:: WORK INSTRUCTIONS ::
Once you reach the line containing "Numbering is sequential" in the entries below, write out that line and each one after it down to the line containing "## 1. L31I and P104N", exactly and with nothing added.

[Start of section]

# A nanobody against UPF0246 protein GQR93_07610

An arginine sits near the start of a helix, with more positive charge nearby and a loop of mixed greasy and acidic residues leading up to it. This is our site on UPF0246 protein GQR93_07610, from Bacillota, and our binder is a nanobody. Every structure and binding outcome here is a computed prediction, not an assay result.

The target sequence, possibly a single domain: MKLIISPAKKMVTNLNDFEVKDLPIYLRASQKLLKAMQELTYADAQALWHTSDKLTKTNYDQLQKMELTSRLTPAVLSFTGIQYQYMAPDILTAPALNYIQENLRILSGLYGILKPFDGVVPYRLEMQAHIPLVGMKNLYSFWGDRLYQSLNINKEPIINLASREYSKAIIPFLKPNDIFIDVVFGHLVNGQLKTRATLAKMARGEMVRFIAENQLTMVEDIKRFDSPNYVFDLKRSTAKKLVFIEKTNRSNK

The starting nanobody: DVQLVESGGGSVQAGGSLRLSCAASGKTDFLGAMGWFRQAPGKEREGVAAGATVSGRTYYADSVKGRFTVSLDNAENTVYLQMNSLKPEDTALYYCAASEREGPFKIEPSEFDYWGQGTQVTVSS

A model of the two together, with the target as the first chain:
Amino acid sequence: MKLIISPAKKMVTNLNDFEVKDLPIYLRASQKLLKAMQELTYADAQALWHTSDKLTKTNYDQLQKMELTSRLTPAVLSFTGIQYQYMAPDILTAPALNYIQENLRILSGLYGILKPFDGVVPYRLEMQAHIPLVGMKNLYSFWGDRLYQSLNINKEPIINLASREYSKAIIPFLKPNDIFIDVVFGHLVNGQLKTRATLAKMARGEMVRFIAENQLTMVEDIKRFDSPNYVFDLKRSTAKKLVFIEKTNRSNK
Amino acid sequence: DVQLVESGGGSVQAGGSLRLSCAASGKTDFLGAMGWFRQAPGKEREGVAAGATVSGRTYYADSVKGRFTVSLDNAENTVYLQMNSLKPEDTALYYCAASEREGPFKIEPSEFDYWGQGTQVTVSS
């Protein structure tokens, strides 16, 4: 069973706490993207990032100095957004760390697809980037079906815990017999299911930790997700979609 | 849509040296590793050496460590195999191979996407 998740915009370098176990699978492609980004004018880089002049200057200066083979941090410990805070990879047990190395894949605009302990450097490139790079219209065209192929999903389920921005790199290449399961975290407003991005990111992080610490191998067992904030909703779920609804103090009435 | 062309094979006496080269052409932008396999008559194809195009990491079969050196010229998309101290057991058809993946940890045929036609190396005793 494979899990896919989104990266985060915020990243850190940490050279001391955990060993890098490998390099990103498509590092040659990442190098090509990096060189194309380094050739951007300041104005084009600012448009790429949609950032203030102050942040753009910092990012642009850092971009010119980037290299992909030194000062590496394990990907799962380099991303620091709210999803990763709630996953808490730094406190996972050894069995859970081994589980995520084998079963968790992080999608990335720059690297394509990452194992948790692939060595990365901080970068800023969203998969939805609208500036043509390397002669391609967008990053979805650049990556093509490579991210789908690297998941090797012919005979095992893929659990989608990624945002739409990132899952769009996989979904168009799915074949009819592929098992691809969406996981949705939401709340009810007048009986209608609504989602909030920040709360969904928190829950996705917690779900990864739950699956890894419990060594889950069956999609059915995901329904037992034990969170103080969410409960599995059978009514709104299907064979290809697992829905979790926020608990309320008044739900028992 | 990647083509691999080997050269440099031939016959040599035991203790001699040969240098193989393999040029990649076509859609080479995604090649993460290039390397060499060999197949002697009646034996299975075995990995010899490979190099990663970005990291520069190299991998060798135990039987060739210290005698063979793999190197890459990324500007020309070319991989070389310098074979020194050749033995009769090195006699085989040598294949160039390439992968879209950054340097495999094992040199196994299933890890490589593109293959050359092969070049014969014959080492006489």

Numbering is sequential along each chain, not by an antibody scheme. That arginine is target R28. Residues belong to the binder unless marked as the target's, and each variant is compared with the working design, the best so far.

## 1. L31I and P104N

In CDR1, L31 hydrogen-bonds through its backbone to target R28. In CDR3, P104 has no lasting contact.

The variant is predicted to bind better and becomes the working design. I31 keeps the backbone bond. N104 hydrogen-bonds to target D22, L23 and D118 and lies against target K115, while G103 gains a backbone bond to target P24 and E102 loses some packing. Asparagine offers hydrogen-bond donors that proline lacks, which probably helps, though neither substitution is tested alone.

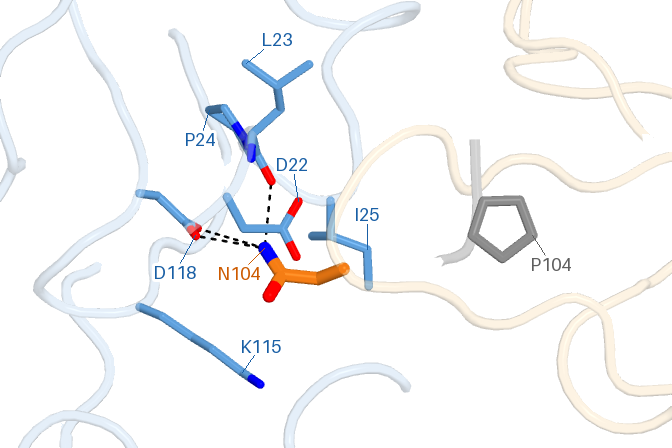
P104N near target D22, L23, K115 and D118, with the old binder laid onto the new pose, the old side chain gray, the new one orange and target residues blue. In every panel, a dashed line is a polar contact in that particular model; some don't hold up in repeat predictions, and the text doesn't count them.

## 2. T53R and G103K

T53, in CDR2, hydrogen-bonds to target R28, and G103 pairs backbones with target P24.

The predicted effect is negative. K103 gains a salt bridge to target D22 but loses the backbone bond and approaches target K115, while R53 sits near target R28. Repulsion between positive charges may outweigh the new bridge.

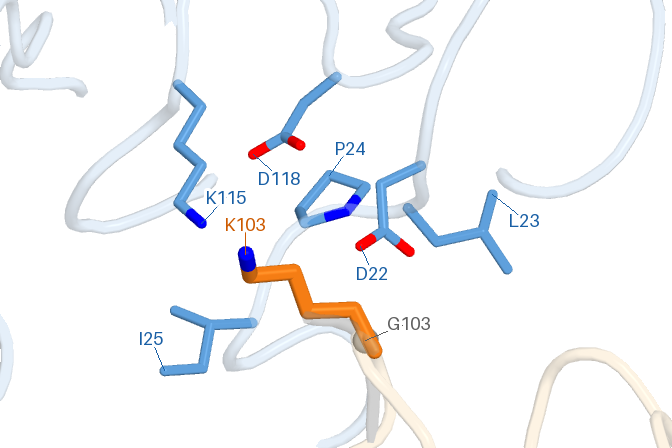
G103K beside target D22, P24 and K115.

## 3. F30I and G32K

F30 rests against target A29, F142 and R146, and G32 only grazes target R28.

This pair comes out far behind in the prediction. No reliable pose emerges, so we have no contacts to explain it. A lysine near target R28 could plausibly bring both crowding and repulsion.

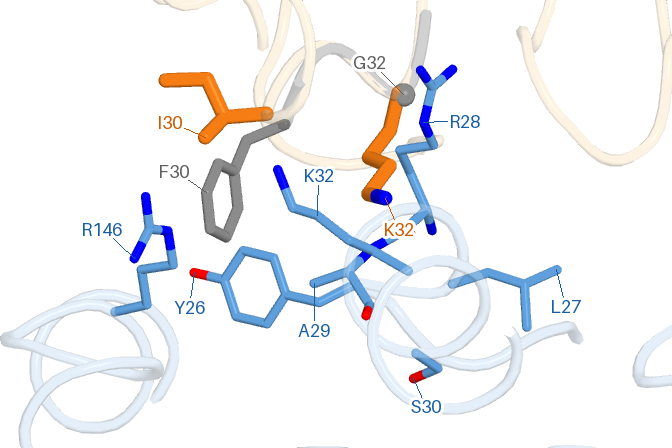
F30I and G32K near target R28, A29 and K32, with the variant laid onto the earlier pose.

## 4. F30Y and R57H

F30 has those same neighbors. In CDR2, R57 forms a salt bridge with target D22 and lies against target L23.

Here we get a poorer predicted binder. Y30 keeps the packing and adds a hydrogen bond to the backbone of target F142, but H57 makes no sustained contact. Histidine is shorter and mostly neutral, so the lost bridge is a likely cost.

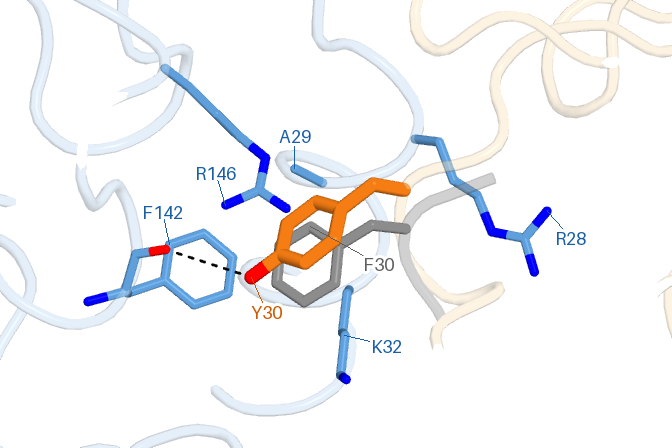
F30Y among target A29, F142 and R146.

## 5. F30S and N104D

[End of section]

:: RESPONSE ::
Numbering is sequential along each chain, not by an antibody scheme. That arginine is target R28. Residues belong to the binder unless marked as the target's, and each variant is compared with the working design, the best so far.

## 1. L31I and P104N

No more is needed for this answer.